The best example of a government developing and implementing streamlined digital health services is found far from traditional centers of technological innovation. Estonia is a small country in northern Europe with a population of just over a million people. The government of Estonia has created one of the most successful eHealth systems in the world, offering streamlined, online access to healthcare services and closely linking health services to other government services, like driver’s licenses, citizenship cards, and child benefits.
At the root of the Estonian eHealth system is the Estonian national ID card. Much more than a photo identification card, the mandatory national card provides digital access to all of Estonia’s secure eServices. Each card has an encrypted chip that carries embedded files with the personal information of the card owner.
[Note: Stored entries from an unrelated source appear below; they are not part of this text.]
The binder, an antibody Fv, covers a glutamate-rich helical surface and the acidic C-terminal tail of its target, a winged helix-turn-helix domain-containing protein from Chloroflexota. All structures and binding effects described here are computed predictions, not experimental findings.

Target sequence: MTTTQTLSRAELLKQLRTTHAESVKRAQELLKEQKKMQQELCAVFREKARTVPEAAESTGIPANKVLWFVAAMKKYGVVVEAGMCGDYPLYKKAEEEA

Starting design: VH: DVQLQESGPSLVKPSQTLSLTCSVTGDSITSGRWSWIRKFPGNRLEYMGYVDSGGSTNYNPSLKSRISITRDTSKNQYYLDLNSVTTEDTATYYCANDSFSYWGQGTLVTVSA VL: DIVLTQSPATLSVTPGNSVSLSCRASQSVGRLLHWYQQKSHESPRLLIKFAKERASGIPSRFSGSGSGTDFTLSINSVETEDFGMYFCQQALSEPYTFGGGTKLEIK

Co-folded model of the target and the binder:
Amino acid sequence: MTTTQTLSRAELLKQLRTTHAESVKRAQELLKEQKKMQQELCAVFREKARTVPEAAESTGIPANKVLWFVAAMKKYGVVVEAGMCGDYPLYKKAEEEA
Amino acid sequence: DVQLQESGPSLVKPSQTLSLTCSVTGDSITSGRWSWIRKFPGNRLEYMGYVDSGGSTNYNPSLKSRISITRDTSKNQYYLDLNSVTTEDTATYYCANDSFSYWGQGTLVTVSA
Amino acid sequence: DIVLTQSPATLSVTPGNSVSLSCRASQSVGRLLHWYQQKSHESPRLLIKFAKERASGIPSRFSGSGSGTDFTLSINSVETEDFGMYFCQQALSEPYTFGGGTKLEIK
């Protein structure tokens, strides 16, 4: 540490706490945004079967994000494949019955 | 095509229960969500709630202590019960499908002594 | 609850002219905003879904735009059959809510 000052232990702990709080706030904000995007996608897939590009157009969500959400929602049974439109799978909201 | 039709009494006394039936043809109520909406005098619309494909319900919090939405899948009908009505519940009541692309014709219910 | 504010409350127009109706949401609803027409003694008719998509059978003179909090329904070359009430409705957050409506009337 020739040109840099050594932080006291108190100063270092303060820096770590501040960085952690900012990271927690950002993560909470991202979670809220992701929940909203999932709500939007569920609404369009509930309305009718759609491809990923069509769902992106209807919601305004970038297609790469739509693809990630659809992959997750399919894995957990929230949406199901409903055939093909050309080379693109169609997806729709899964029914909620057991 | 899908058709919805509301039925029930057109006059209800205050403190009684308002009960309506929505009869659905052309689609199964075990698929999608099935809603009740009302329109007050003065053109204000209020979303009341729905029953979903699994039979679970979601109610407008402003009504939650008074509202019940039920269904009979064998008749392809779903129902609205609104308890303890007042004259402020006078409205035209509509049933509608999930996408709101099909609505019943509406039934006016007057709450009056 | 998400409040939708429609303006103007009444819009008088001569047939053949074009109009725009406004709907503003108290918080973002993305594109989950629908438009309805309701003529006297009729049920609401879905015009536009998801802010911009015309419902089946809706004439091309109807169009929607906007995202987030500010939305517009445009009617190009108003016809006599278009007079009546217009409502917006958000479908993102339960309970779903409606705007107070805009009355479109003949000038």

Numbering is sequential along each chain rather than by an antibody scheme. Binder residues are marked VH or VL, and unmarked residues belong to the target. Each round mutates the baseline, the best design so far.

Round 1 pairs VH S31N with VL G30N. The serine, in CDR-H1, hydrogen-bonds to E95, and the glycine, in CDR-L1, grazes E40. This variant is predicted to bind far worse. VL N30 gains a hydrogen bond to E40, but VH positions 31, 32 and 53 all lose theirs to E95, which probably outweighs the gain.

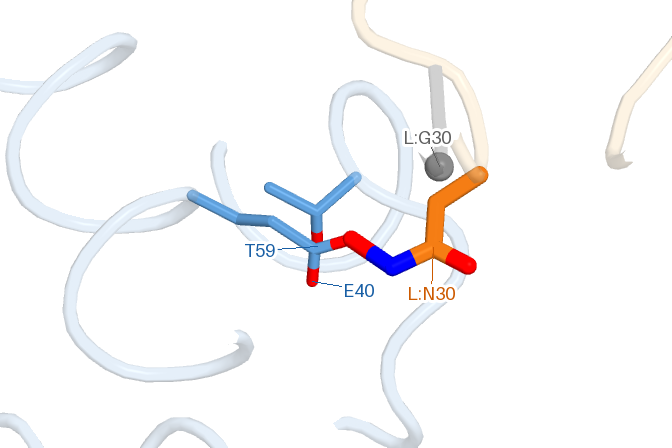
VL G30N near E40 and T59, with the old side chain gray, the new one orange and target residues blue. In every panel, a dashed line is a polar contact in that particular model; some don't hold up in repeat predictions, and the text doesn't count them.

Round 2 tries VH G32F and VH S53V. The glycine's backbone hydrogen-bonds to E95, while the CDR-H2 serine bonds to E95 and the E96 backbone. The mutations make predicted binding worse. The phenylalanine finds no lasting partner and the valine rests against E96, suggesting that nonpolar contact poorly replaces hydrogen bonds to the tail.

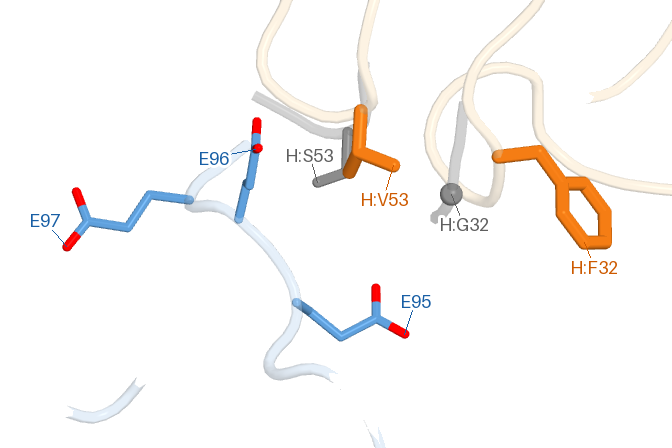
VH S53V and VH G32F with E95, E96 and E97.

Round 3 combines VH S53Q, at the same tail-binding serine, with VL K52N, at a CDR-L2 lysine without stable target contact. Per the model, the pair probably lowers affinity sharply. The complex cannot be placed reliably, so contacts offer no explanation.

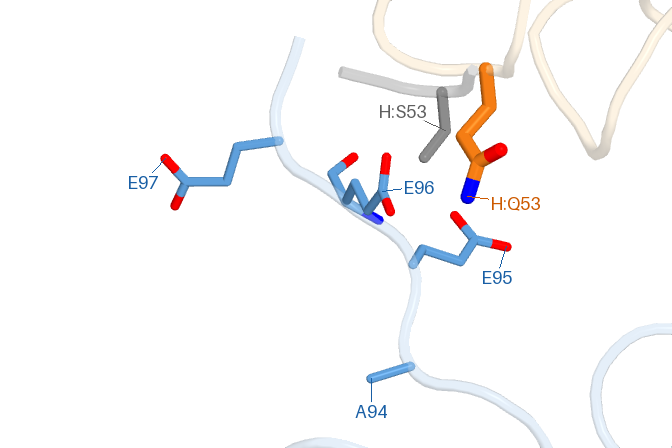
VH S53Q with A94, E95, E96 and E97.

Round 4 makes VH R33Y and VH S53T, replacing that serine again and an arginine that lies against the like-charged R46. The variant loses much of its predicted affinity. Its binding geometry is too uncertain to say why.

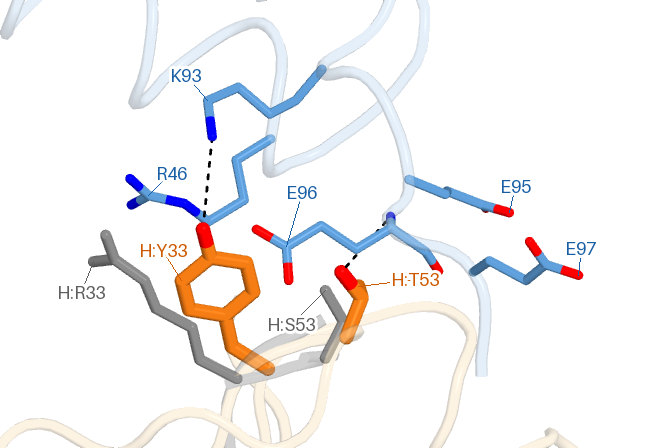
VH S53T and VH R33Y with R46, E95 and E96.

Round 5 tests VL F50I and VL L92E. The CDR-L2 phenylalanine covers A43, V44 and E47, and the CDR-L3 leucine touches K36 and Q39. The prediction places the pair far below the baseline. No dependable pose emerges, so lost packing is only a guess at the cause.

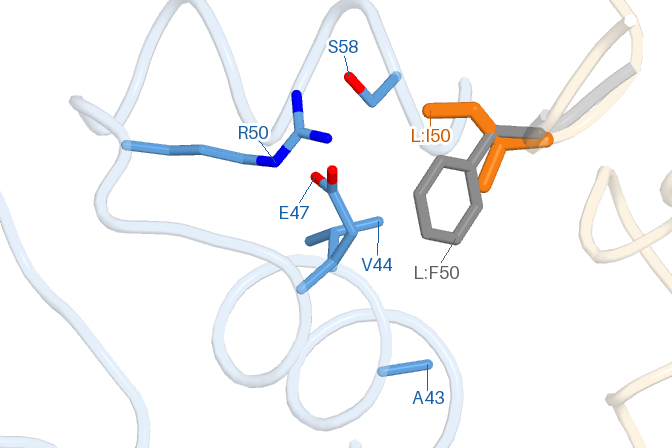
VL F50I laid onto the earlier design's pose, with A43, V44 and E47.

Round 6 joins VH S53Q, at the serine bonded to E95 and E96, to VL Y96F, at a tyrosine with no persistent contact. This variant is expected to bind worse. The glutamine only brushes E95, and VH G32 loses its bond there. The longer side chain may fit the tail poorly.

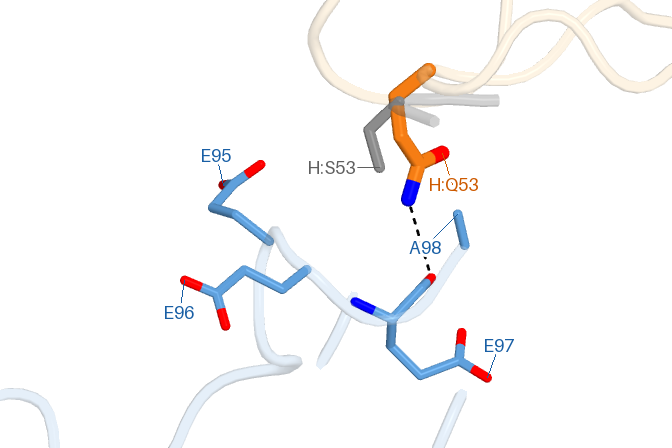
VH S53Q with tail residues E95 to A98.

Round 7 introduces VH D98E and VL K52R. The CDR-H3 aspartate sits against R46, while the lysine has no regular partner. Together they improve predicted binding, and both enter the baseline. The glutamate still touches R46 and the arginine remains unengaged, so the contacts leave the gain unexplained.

The card can be used for a variety of services, including logging into personal bank accounts, voter registration, and traveling within the European Union.
The card is also the link to a person’s medical records. When a person goes to the doctor in Estonia, all their test results, prescriptions, and other relevant health files are automatically uploaded to the encrypted chip. Because a patient uses their card for all health transactions, doctors can closely track patient progress. For example, doctors can check whether patients have picked up their prescriptions or whether they have been prescribed new medications from other health providers. The doctor can also find out if an older person living alone has received a recent home visit from social services or if a home visit needs to be scheduled.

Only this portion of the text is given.